What are microplastics?
While there is no scientifically-agreed upon definition, microplastics encompass tens of thousands of polymers and are largely categorized as being pieces of plastic less than five millimeters in length.  They come from countless sources, including:

  • From pressure washing structures coated in plastic-based paint
  • As a byproduct of manufacturing various plastic goods
  • From general wear-and-tear of synthetic products
  • Through the break-down of fugitive macroplastics exposed to weather elements

Because of the number of ways microplastics can form, and due to their inherent combination of polymers, understanding related impacts and mitigation methods has proved challenging.  

Where are microplastics found?
In a word?  Everywhere.  Some microplastics are intentionally added to consumer products in the form of microbeads, which end up in our water –  most notably in ocean garbage patches. Microplastics are also found in soils and the air.  Some fertilization and crop management methods have introduced microplastics into soils, and once in the soil, they can then run off into surface water bodies or seep into groundwater.  Additionally, small organisms can uptake microplastics and spread the material up the food chain. There is even concern that microplastics may pick up other contaminants present in the environment and become a vehicle for entry into the food web.      

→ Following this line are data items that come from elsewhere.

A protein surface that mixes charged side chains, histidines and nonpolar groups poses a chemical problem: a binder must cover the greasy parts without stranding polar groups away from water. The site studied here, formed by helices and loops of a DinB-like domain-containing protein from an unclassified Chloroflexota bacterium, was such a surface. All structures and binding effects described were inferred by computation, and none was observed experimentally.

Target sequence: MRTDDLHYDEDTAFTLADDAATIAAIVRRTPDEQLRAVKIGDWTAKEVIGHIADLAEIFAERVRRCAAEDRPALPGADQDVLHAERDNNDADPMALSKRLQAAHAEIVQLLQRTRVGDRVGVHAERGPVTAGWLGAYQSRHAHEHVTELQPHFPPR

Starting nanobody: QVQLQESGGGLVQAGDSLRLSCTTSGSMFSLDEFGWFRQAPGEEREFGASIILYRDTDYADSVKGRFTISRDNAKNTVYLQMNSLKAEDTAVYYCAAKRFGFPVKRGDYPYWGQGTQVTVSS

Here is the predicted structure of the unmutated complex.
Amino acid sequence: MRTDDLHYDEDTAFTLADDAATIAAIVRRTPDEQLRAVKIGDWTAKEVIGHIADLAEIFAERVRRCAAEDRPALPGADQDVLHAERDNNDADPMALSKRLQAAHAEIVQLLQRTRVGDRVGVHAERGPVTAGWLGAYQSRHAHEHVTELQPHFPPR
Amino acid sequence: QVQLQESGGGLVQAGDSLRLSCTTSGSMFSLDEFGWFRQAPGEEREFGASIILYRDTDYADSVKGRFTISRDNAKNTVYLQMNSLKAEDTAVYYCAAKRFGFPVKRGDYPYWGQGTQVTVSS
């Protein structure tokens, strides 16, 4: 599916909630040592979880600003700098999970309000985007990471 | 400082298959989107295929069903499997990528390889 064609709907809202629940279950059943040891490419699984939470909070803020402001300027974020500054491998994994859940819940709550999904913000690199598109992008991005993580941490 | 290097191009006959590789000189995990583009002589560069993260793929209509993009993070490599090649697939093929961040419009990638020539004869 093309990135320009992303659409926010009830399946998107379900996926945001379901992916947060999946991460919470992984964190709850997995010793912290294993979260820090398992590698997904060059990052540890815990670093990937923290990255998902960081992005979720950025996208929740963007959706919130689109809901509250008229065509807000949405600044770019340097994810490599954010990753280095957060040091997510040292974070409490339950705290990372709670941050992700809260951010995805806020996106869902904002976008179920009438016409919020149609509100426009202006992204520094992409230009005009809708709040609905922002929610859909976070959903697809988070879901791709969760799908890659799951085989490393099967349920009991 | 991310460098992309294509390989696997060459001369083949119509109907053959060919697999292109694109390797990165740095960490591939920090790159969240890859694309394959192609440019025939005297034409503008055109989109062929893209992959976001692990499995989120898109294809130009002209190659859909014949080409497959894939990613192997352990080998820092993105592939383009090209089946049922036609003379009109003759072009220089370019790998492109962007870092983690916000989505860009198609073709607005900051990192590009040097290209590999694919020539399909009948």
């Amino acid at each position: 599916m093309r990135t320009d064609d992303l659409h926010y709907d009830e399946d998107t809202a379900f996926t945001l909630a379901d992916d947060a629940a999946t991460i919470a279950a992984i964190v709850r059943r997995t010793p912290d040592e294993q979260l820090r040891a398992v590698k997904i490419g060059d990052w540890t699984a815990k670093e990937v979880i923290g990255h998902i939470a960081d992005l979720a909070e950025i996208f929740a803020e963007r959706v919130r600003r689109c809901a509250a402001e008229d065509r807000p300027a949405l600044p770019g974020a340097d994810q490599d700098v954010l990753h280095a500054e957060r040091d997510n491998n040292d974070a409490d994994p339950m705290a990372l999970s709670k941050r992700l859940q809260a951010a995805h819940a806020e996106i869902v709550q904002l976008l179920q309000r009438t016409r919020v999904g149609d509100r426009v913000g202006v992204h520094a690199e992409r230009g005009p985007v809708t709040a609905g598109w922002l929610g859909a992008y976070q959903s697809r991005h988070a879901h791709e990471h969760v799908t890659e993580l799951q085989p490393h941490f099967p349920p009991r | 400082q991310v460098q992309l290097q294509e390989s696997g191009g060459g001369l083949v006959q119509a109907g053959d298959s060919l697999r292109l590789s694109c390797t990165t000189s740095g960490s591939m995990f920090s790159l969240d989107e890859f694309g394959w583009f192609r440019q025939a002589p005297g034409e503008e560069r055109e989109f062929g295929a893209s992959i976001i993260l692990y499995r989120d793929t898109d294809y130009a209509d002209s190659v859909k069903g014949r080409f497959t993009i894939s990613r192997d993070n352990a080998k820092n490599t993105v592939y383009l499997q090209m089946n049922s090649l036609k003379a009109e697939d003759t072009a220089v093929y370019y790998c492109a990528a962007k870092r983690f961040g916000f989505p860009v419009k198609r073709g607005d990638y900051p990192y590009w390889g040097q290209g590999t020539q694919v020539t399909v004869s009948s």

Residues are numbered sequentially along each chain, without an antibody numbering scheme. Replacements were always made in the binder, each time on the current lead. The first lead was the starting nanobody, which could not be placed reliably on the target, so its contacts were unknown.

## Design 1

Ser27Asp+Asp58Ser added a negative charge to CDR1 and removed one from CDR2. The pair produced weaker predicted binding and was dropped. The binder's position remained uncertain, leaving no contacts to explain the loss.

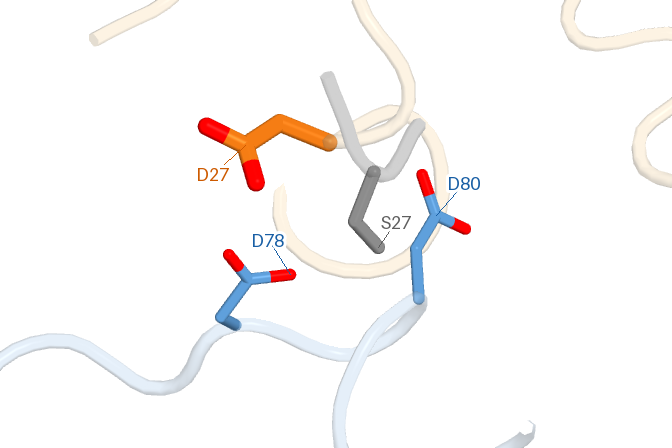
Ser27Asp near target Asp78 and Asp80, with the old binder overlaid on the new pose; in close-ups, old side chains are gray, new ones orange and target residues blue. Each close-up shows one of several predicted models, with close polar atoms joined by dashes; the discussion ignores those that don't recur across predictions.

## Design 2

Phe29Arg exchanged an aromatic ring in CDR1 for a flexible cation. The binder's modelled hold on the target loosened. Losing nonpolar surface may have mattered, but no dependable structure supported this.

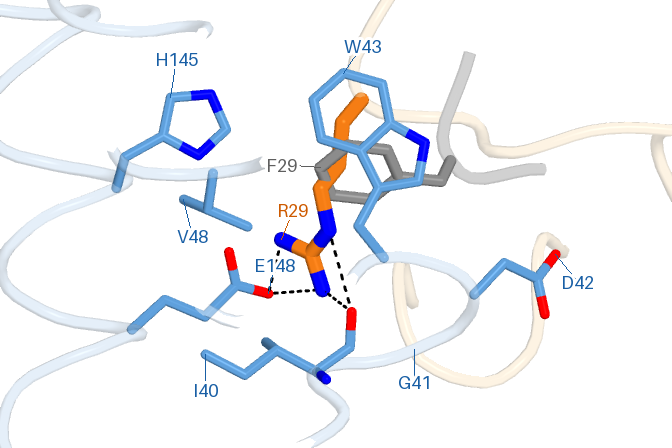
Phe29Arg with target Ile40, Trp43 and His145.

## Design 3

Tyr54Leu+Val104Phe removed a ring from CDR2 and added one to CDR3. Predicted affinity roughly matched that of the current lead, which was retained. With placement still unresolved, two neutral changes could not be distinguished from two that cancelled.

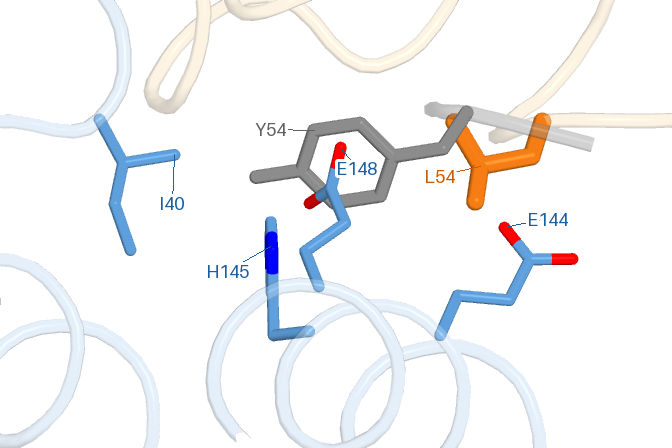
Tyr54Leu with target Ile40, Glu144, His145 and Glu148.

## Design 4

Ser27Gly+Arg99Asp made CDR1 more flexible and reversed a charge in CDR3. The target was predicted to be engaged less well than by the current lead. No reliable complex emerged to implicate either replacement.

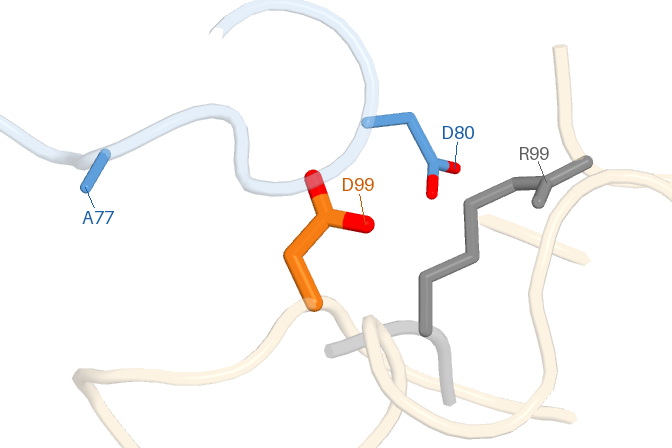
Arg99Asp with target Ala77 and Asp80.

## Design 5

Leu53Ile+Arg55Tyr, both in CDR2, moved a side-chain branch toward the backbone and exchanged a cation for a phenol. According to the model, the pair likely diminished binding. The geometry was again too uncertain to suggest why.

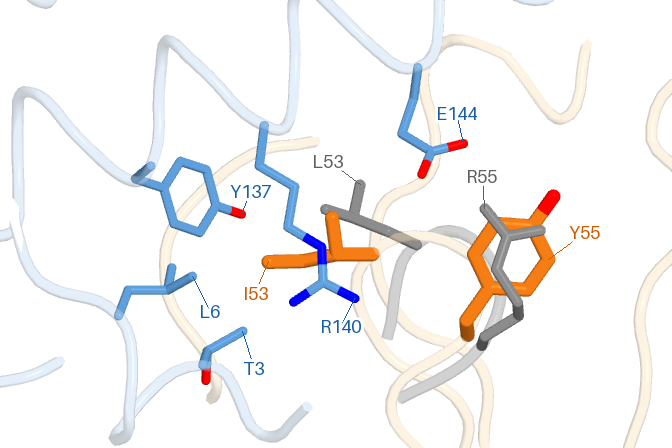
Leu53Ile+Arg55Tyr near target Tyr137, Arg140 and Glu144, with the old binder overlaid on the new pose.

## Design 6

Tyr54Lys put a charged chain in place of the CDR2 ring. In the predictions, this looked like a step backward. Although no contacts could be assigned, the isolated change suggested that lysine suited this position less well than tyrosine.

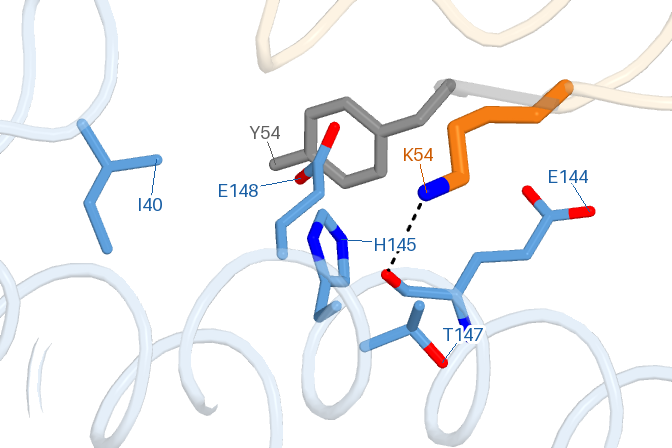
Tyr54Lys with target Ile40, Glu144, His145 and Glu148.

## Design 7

Scientists have discovered microplastics are quite literally all around us, and in us – present in the air we breathe and the food we eat. For example, a subset of microplastics, called microfibers, is continually swept into the wind from sources as unsuspecting as clothing. Some scientists speculate that the largest exposure pathway for microplastics in humans is from air sources; however, human intake from drinking water and food sources is also being evaluated. 

Okay, but how big is the microplastics problem?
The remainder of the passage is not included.